What to produce:
Only the lines from the top of the data through the one with "The two are" are to be written out, each exactly as it stands.

[Records contained in a dataset]

= = =

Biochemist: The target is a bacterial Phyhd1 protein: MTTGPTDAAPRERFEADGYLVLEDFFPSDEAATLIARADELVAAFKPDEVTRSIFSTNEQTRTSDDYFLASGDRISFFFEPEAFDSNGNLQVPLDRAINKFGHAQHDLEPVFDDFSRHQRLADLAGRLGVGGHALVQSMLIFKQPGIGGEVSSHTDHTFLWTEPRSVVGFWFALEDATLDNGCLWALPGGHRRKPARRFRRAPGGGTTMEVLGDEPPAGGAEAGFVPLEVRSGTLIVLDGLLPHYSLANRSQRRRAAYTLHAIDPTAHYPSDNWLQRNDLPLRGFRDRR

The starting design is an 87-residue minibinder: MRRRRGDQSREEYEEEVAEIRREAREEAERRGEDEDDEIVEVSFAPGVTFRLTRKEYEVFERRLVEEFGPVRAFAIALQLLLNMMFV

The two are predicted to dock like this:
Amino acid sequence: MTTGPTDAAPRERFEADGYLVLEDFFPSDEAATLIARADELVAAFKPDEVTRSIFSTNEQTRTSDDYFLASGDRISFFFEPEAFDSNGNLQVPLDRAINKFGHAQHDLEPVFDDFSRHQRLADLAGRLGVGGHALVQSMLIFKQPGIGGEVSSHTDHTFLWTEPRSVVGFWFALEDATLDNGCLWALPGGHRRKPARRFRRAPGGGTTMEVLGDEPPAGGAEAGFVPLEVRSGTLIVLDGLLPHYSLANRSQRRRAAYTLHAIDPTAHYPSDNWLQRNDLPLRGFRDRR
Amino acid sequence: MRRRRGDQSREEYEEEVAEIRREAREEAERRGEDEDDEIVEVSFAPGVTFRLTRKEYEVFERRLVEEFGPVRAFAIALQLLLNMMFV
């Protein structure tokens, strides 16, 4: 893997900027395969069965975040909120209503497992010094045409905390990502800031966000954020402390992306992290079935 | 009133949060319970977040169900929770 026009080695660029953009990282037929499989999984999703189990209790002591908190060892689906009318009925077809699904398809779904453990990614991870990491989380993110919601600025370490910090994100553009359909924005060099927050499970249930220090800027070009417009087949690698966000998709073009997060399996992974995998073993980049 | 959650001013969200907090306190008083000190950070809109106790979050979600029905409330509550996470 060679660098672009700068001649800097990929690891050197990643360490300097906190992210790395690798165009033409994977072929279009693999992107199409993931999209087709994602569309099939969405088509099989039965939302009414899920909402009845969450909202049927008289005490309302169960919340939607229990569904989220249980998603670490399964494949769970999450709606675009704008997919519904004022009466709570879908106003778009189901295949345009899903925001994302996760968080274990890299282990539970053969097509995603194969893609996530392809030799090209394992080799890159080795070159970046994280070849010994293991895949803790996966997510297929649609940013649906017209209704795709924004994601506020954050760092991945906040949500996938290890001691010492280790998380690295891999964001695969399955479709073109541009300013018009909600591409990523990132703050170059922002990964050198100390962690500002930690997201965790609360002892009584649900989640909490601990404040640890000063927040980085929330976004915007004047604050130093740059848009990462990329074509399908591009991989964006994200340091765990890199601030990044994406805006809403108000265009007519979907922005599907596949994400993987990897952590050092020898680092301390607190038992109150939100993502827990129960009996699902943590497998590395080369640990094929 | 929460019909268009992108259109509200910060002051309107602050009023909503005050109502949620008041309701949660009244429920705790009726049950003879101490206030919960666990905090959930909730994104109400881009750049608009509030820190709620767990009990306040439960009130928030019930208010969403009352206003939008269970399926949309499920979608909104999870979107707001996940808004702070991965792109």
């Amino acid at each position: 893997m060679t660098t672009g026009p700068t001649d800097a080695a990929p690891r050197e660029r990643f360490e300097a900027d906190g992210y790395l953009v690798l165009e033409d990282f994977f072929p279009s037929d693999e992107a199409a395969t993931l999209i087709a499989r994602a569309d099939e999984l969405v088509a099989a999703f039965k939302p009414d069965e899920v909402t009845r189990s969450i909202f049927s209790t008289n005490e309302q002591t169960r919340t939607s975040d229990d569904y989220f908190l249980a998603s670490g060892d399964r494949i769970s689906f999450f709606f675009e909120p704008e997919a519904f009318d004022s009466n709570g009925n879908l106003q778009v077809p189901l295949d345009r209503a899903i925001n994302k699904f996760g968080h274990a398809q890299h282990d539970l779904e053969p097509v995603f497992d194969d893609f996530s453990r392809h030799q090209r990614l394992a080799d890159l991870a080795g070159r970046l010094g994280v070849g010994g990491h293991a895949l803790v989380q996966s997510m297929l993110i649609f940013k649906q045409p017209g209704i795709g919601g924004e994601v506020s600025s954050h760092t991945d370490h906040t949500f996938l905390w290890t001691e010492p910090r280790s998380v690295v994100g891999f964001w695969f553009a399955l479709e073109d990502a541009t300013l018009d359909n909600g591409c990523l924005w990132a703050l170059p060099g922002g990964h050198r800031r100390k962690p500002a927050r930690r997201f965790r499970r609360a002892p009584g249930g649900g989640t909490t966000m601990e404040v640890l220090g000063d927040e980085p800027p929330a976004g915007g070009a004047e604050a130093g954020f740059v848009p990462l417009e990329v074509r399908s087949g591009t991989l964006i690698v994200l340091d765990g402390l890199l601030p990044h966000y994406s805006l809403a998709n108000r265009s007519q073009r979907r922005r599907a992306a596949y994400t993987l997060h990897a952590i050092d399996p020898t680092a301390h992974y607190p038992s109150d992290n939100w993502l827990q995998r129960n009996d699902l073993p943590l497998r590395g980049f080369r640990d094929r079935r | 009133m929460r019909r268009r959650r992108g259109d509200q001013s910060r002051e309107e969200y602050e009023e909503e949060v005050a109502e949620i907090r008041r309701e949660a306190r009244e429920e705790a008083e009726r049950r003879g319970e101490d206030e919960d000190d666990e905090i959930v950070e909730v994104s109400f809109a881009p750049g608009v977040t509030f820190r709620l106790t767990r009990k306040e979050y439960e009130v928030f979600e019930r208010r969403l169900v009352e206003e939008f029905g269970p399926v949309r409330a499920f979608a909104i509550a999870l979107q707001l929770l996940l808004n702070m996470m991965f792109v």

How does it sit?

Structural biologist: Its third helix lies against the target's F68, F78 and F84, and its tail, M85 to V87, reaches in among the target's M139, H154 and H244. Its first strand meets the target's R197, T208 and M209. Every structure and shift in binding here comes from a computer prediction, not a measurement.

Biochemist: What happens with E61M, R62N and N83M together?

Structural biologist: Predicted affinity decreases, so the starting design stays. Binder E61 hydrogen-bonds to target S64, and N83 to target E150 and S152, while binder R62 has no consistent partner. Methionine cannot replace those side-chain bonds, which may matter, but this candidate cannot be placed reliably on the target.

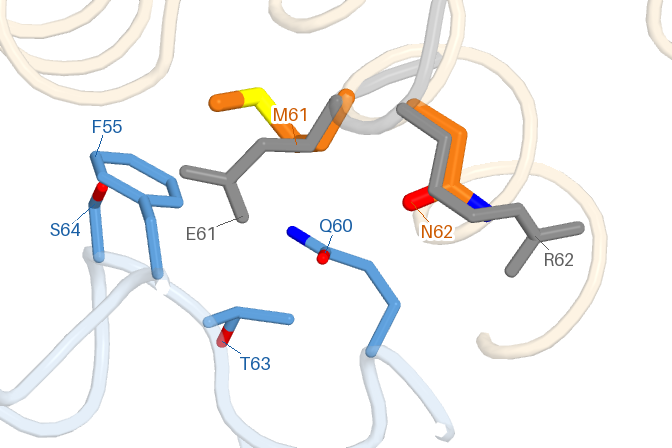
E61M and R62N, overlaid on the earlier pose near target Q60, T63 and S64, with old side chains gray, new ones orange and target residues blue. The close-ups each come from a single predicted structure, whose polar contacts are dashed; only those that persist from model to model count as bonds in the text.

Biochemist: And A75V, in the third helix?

= = =

Exercise solution:
Biochemist: The target is a bacterial Phyhd1 protein: MTTGPTDAAPRERFEADGYLVLEDFFPSDEAATLIARADELVAAFKPDEVTRSIFSTNEQTRTSDDYFLASGDRISFFFEPEAFDSNGNLQVPLDRAINKFGHAQHDLEPVFDDFSRHQRLADLAGRLGVGGHALVQSMLIFKQPGIGGEVSSHTDHTFLWTEPRSVVGFWFALEDATLDNGCLWALPGGHRRKPARRFRRAPGGGTTMEVLGDEPPAGGAEAGFVPLEVRSGTLIVLDGLLPHYSLANRSQRRRAAYTLHAIDPTAHYPSDNWLQRNDLPLRGFRDRR

The starting design is an 87-residue minibinder: MRRRRGDQSREEYEEEVAEIRREAREEAERRGEDEDDEIVEVSFAPGVTFRLTRKEYEVFERRLVEEFGPVRAFAIALQLLLNMMFV

The two are predicted to dock like this:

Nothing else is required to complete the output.